### Required work
Transcribe the records that follow exactly. Skip the pictures.

=== Begin Enclosure ===

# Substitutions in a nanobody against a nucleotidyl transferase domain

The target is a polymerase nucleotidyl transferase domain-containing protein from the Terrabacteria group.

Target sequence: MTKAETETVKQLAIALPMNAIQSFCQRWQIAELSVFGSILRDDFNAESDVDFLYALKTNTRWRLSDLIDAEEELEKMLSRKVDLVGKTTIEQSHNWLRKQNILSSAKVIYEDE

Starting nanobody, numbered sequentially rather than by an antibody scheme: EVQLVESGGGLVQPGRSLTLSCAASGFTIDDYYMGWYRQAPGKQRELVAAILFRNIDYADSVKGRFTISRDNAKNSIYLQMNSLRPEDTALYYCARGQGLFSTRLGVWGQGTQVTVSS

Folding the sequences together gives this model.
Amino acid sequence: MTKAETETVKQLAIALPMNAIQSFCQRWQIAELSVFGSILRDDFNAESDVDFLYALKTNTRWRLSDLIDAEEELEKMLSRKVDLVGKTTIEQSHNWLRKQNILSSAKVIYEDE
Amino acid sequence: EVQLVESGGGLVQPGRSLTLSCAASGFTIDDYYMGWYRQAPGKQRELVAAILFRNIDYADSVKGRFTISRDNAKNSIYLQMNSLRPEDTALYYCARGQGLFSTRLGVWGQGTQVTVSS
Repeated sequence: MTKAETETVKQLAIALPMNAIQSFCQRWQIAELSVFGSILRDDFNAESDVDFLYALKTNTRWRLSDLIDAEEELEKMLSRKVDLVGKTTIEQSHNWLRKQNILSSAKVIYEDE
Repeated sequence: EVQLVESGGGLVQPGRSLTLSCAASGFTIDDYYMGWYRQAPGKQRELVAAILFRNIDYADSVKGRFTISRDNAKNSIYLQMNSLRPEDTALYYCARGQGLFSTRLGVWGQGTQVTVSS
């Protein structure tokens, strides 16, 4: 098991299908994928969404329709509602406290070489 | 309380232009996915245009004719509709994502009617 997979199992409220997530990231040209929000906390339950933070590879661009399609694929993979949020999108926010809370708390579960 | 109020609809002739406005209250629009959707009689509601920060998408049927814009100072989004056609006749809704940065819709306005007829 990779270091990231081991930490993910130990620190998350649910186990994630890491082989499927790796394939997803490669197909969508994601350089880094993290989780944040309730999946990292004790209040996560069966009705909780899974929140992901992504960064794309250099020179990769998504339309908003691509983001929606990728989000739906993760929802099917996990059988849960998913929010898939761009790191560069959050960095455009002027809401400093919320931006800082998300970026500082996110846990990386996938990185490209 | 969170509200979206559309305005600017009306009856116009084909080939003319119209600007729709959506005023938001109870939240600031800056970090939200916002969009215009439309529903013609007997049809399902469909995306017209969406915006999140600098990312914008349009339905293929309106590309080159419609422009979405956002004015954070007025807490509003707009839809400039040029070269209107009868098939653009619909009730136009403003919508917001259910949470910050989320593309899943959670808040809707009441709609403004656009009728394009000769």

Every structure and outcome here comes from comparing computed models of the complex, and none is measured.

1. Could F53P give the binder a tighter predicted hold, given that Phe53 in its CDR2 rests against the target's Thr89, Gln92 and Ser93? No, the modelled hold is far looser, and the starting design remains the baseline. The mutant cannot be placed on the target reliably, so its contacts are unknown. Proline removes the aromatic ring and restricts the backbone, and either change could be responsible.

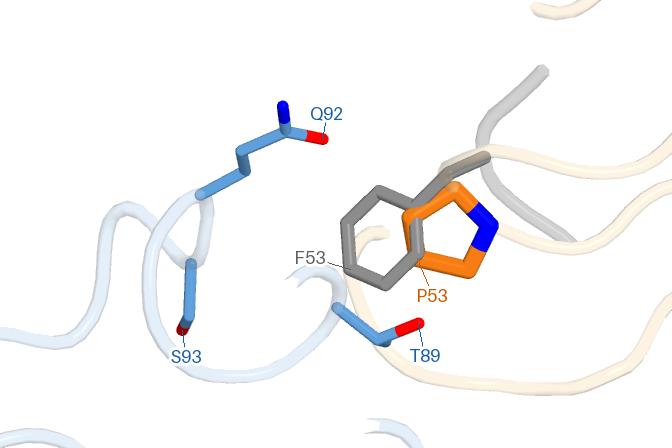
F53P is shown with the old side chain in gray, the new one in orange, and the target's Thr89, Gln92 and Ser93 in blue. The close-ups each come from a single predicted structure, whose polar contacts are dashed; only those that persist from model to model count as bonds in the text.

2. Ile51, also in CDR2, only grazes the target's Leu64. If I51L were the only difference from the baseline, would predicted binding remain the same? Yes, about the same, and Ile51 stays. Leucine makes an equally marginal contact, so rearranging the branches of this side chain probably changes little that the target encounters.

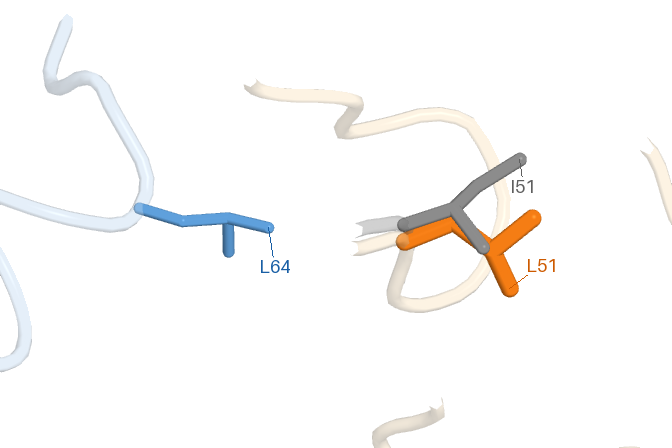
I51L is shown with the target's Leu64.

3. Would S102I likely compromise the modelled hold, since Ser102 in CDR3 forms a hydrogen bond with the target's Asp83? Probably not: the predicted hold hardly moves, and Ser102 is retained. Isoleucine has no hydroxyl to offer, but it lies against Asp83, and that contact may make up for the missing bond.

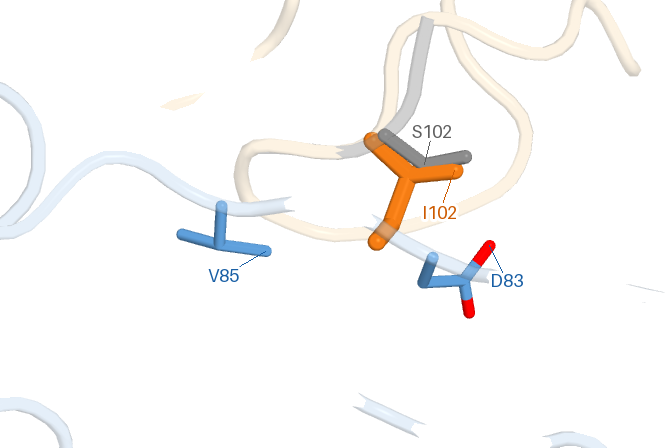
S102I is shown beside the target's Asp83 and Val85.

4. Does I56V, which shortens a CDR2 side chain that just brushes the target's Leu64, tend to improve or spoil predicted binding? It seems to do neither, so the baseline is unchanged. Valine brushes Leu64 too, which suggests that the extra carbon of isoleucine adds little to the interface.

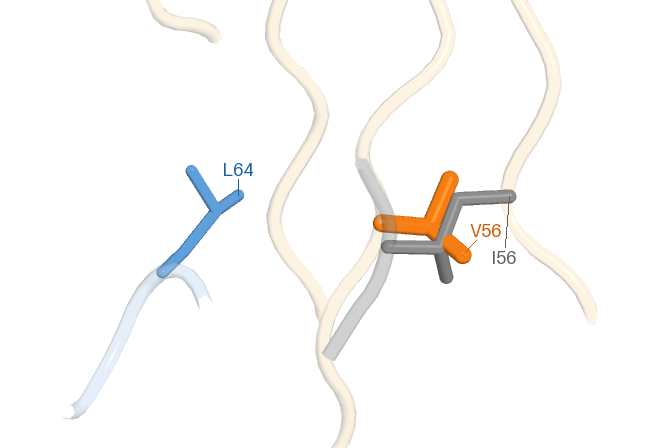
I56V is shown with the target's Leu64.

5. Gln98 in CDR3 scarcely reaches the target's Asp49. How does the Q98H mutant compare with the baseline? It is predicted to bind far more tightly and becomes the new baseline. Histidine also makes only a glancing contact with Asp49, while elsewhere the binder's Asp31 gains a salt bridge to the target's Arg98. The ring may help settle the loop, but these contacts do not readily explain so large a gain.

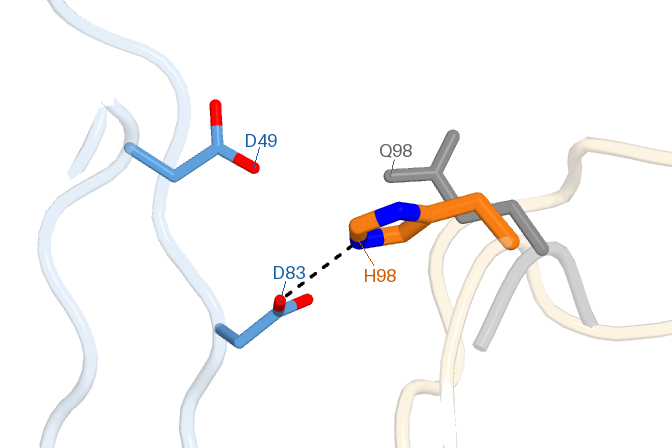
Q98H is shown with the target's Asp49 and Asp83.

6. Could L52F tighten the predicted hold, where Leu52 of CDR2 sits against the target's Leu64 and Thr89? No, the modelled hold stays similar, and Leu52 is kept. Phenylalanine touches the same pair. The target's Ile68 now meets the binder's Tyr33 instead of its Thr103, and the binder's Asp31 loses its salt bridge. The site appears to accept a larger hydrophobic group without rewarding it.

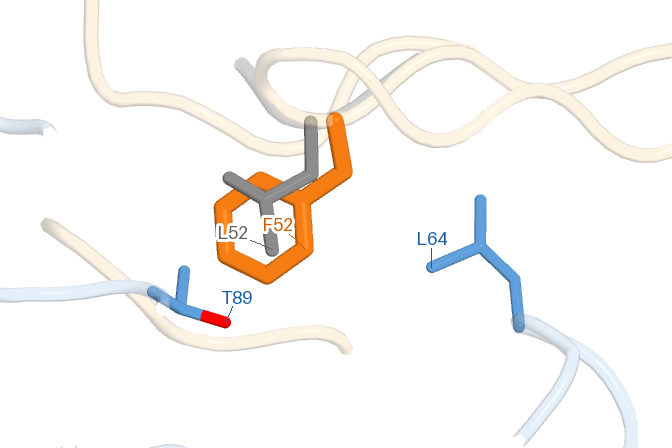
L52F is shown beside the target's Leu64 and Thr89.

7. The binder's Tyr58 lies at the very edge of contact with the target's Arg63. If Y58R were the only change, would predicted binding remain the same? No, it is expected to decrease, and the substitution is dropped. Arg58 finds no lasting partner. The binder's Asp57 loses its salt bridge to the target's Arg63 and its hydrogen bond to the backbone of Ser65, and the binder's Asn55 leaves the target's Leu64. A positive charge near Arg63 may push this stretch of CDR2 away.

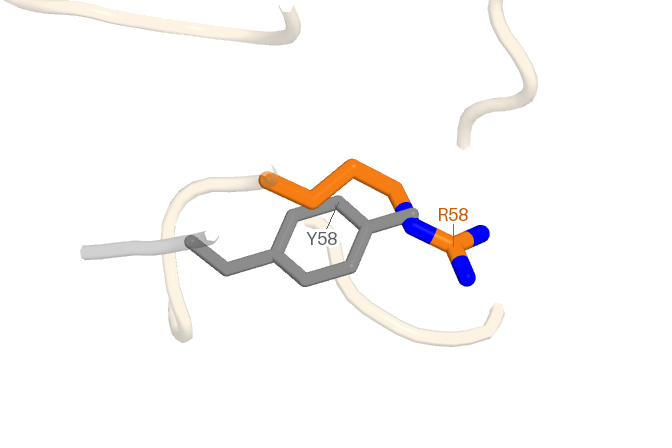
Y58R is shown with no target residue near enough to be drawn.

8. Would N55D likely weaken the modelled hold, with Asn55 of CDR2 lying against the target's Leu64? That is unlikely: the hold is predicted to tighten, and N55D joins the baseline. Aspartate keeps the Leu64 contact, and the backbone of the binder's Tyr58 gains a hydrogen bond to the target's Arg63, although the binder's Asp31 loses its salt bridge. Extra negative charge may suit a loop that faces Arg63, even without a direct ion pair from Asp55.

=== End Enclosure ===

### The completed task
# Substitutions in a nanobody against a nucleotidyl transferase domain

The target is a polymerase nucleotidyl transferase domain-containing protein from the Terrabacteria group.

Target sequence: MTKAETETVKQLAIALPMNAIQSFCQRWQIAELSVFGSILRDDFNAESDVDFLYALKTNTRWRLSDLIDAEEELEKMLSRKVDLVGKTTIEQSHNWLRKQNILSSAKVIYEDE

Starting nanobody, numbered sequentially rather than by an antibody scheme: EVQLVESGGGLVQPGRSLTLSCAASGFTIDDYYMGWYRQAPGKQRELVAAILFRNIDYADSVKGRFTISRDNAKNSIYLQMNSLRPEDTALYYCARGQGLFSTRLGVWGQGTQVTVSS

Folding the sequences together gives this model.
Amino acid sequence: MTKAETETVKQLAIALPMNAIQSFCQRWQIAELSVFGSILRDDFNAESDVDFLYALKTNTRWRLSDLIDAEEELEKMLSRKVDLVGKTTIEQSHNWLRKQNILSSAKVIYEDE
Amino acid sequence: EVQLVESGGGLVQPGRSLTLSCAASGFTIDDYYMGWYRQAPGKQRELVAAILFRNIDYADSVKGRFTISRDNAKNSIYLQMNSLRPEDTALYYCARGQGLFSTRLGVWGQGTQVTVSS
Repeated sequence: MTKAETETVKQLAIALPMNAIQSFCQRWQIAELSVFGSILRDDFNAESDVDFLYALKTNTRWRLSDLIDAEEELEKMLSRKVDLVGKTTIEQSHNWLRKQNILSSAKVIYEDE
Repeated sequence: EVQLVESGGGLVQPGRSLTLSCAASGFTIDDYYMGWYRQAPGKQRELVAAILFRNIDYADSVKGRFTISRDNAKNSIYLQMNSLRPEDTALYYCARGQGLFSTRLGVWGQGTQVTVSS
């Protein structure tokens, strides 16, 4: 098991299908994928969404329709509602406290070489 | 309380232009996915245009004719509709994502009617 997979199992409220997530990231040209929000906390339950933070590879661009399609694929993979949020999108926010809370708390579960 | 109020609809002739406005209250629009959707009689509601920060998408049927814009100072989004056609006749809704940065819709306005007829 990779270091990231081991930490993910130990620190998350649910186990994630890491082989499927790796394939997803490669197909969508994601350089880094993290989780944040309730999946990292004790209040996560069966009705909780899974929140992901992504960064794309250099020179990769998504339309908003691509983001929606990728989000739906993760929802099917996990059988849960998913929010898939761009790191560069959050960095455009002027809401400093919320931006800082998300970026500082996110846990990386996938990185490209 | 969170509200979206559309305005600017009306009856116009084909080939003319119209600007729709959506005023938001109870939240600031800056970090939200916002969009215009439309529903013609007997049809399902469909995306017209969406915006999140600098990312914008349009339905293929309106590309080159419609422009979405956002004015954070007025807490509003707009839809400039040029070269209107009868098939653009619909009730136009403003919508917001259910949470910050989320593309899943959670808040809707009441709609403004656009009728394009000769």

Every structure and outcome here comes from comparing computed models of the complex, and none is measured.

1. Could F53P give the binder a tighter predicted hold, given that Phe53 in its CDR2 rests against the target's Thr89, Gln92 and Ser93? No, the modelled hold is far looser, and the starting design remains the baseline. The mutant cannot be placed on the target reliably, so its contacts are unknown. Proline removes the aromatic ring and restricts the backbone, and either change could be responsible.

F53P is shown with the old side chain in gray, the new one in orange, and the target's Thr89, Gln92 and Ser93 in blue. The close-ups each come from a single predicted structure, whose polar contacts are dashed; only those that persist from model to model count as bonds in the text.

2. Ile51, also in CDR2, only grazes the target's Leu64. If I51L were the only difference from the baseline, would predicted binding remain the same? Yes, about the same, and Ile51 stays. Leucine makes an equally marginal contact, so rearranging the branches of this side chain probably changes little that the target encounters.

I51L is shown with the target's Leu64.

3. Would S102I likely compromise the modelled hold, since Ser102 in CDR3 forms a hydrogen bond with the target's Asp83? Probably not: the predicted hold hardly moves, and Ser102 is retained. Isoleucine has no hydroxyl to offer, but it lies against Asp83, and that contact may make up for the missing bond.

S102I is shown beside the target's Asp83 and Val85.

4. Does I56V, which shortens a CDR2 side chain that just brushes the target's Leu64, tend to improve or spoil predicted binding? It seems to do neither, so the baseline is unchanged. Valine brushes Leu64 too, which suggests that the extra carbon of isoleucine adds little to the interface.

I56V is shown with the target's Leu64.

5. Gln98 in CDR3 scarcely reaches the target's Asp49. How does the Q98H mutant compare with the baseline? It is predicted to bind far more tightly and becomes the new baseline. Histidine also makes only a glancing contact with Asp49, while elsewhere the binder's Asp31 gains a salt bridge to the target's Arg98. The ring may help settle the loop, but these contacts do not readily explain so large a gain.

Q98H is shown with the target's Asp49 and Asp83.

6. Could L52F tighten the predicted hold, where Leu52 of CDR2 sits against the target's Leu64 and Thr89? No, the modelled hold stays similar, and Leu52 is kept. Phenylalanine touches the same pair. The target's Ile68 now meets the binder's Tyr33 instead of its Thr103, and the binder's Asp31 loses its salt bridge. The site appears to accept a larger hydrophobic group without rewarding it.

L52F is shown beside the target's Leu64 and Thr89.

7. The binder's Tyr58 lies at the very edge of contact with the target's Arg63. If Y58R were the only change, would predicted binding remain the same? No, it is expected to decrease, and the substitution is dropped. Arg58 finds no lasting partner. The binder's Asp57 loses its salt bridge to the target's Arg63 and its hydrogen bond to the backbone of Ser65, and the binder's Asn55 leaves the target's Leu64. A positive charge near Arg63 may push this stretch of CDR2 away.

Y58R is shown with no target residue near enough to be drawn.

8. Would N55D likely weaken the modelled hold, with Asn55 of CDR2 lying against the target's Leu64? That is unlikely: the hold is predicted to tighten, and N55D joins the baseline. Aspartate keeps the Leu64 contact, and the backbone of the binder's Tyr58 gains a hydrogen bond to the target's Arg63, although the binder's Asp31 loses its salt bridge. Extra negative charge may suit a loop that faces Arg63, even without a direct ion pair from Asp55.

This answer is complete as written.